According to Alan Safahi, most businesses implode due to partnership issues because entrepreneurs fail to define their roles and responsibilities. At the same time, partners’ goals do not align with your business vision and mission.
Micro Lenders
Microlenders are similar to banks. However, they gave out smaller loans to businesses, not more than $50,000. You can find groups that lend to entrepreneurs. However, microlending has higher rates due to increased risk potential. Safahi says microlenders are not ideal for entrepreneurs looking to establish and scale their businesses.
Banks
Banks are conservative regarding lending practices and require collateral before issuing the loan. According to Alan Safahi Orinda, banks are an ideal choice for established entrepreneurs or businesses with excellent credit scores.
Angel Investors
Angel investors are high net worth people and usually invest in new companies, particularly startups that focus on developing new technologies.
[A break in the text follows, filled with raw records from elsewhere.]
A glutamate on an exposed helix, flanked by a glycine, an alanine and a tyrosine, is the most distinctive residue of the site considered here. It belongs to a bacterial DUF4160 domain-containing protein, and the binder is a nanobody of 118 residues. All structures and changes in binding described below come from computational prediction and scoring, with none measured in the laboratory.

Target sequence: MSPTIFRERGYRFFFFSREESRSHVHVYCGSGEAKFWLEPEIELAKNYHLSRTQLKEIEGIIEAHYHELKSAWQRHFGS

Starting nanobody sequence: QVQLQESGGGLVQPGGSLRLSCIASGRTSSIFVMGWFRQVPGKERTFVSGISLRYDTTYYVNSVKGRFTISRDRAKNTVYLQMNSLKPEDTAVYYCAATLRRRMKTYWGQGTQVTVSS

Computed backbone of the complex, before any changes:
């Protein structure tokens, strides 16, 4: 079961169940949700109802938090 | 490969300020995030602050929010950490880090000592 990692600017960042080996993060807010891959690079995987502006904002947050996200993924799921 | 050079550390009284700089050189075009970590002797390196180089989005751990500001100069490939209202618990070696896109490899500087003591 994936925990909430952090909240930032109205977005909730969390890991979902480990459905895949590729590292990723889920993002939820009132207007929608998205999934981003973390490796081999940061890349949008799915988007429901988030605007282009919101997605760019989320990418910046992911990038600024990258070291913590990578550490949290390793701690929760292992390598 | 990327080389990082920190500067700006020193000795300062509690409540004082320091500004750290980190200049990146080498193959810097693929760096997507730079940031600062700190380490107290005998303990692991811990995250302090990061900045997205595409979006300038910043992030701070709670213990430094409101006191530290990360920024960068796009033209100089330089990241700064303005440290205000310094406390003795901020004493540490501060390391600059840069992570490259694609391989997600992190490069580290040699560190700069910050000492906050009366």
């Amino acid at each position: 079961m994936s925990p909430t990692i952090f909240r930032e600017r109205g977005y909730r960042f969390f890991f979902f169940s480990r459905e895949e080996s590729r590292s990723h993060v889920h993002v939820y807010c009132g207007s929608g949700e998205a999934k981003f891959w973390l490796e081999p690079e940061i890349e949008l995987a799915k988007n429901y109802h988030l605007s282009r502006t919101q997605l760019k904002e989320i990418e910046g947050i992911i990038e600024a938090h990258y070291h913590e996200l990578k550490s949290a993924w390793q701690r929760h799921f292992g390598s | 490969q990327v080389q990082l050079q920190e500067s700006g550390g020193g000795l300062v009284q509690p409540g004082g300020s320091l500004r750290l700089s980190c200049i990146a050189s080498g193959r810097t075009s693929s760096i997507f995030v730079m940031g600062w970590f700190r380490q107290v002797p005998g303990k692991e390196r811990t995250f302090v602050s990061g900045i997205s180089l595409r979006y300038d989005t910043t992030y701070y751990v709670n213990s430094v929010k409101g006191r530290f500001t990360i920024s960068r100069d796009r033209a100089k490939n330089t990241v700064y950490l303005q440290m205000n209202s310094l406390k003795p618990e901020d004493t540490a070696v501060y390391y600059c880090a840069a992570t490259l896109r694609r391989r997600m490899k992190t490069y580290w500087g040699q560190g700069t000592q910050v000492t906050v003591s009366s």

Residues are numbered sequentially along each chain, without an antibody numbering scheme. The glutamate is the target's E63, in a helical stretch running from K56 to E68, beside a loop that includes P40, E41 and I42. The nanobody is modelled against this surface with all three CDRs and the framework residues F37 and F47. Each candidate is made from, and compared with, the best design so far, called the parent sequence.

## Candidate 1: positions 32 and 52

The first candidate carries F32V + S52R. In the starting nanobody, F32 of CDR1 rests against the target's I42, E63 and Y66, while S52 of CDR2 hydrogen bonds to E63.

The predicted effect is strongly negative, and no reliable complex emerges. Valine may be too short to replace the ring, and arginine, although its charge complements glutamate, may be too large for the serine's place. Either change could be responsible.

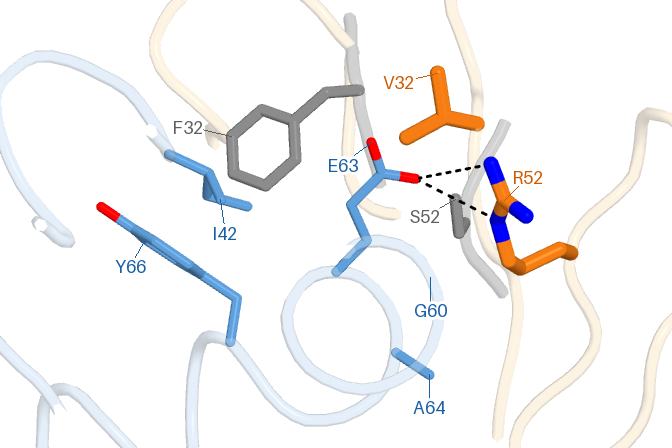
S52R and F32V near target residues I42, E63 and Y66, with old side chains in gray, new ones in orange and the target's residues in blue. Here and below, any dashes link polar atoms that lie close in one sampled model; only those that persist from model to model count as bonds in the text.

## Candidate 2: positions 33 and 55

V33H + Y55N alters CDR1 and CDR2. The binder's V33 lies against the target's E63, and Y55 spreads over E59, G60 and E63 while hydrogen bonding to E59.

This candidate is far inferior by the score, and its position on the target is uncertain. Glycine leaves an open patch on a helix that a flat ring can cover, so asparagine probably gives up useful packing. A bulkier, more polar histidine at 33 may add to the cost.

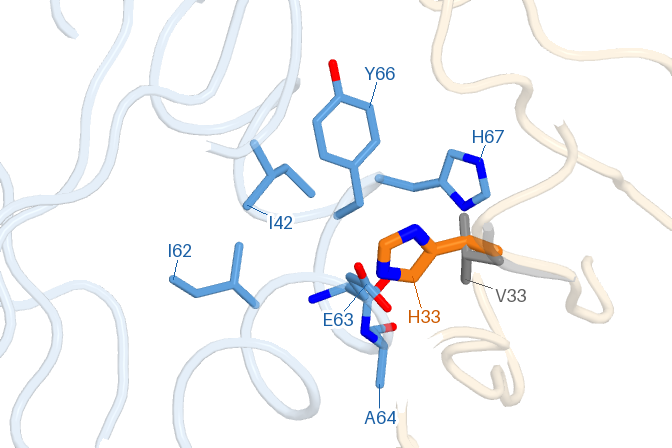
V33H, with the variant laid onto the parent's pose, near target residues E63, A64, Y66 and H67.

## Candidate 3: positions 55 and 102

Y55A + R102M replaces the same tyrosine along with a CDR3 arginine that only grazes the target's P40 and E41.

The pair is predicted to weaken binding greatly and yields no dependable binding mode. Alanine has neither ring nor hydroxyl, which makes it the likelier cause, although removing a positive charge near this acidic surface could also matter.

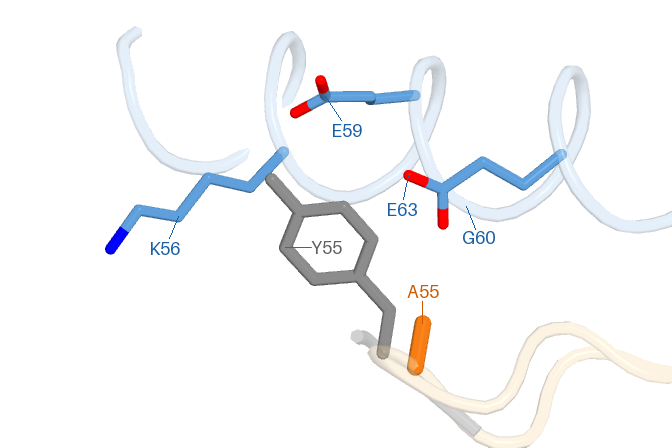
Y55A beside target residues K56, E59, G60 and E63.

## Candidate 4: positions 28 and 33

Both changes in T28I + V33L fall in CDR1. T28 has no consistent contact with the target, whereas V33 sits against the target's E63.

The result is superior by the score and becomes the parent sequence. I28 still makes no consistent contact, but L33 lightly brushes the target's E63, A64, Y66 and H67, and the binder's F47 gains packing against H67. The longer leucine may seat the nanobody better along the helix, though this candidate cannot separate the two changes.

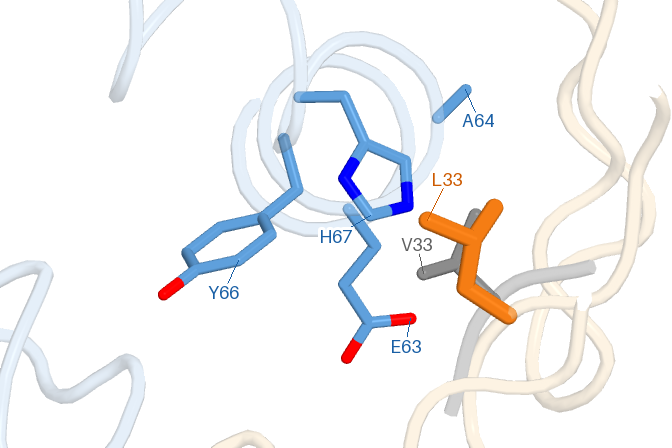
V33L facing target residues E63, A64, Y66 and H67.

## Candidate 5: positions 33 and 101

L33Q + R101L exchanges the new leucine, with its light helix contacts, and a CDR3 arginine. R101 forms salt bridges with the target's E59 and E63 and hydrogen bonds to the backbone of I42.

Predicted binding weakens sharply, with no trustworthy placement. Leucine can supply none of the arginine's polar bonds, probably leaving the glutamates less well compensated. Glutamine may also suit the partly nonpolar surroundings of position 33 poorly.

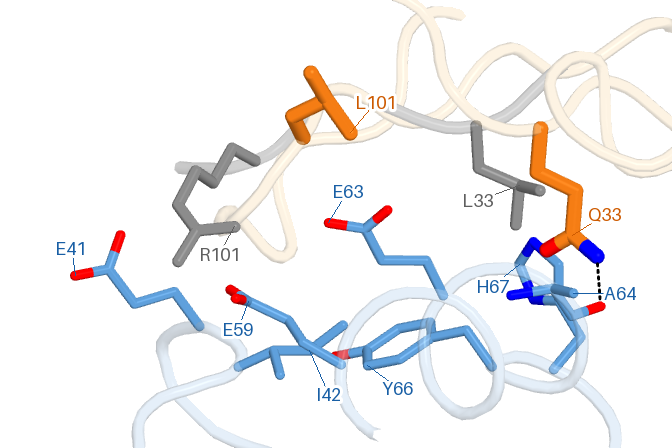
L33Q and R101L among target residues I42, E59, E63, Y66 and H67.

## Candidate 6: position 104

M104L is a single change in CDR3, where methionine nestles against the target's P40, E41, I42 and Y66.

Angel investors typically make money via a startup exit. However, it is ideal for entrepreneurs to secure a suitable loan and start a business.
Strategic Partners
Strategic partners are profitable businesses interested in buying your product or service. These companies invest in products or services, and their investment exit is secondary. If your investors want to exit, a strategic product focus will conflict with it.
Things To Ponder
● Find out the type of funding for your business idea and list the funding sources. Figure out the selection criteria for funding.
● Select a startup company that recently got funded. Find out who funded it.
● Interview one of the local business owners and investigate how they started their companies and what methods they used to finance their companies.
● Talk to your bank and determine what they offer regarding loans.
● Perform thorough research, collect data, and analyze it to generate valuable insights to make informed decisions.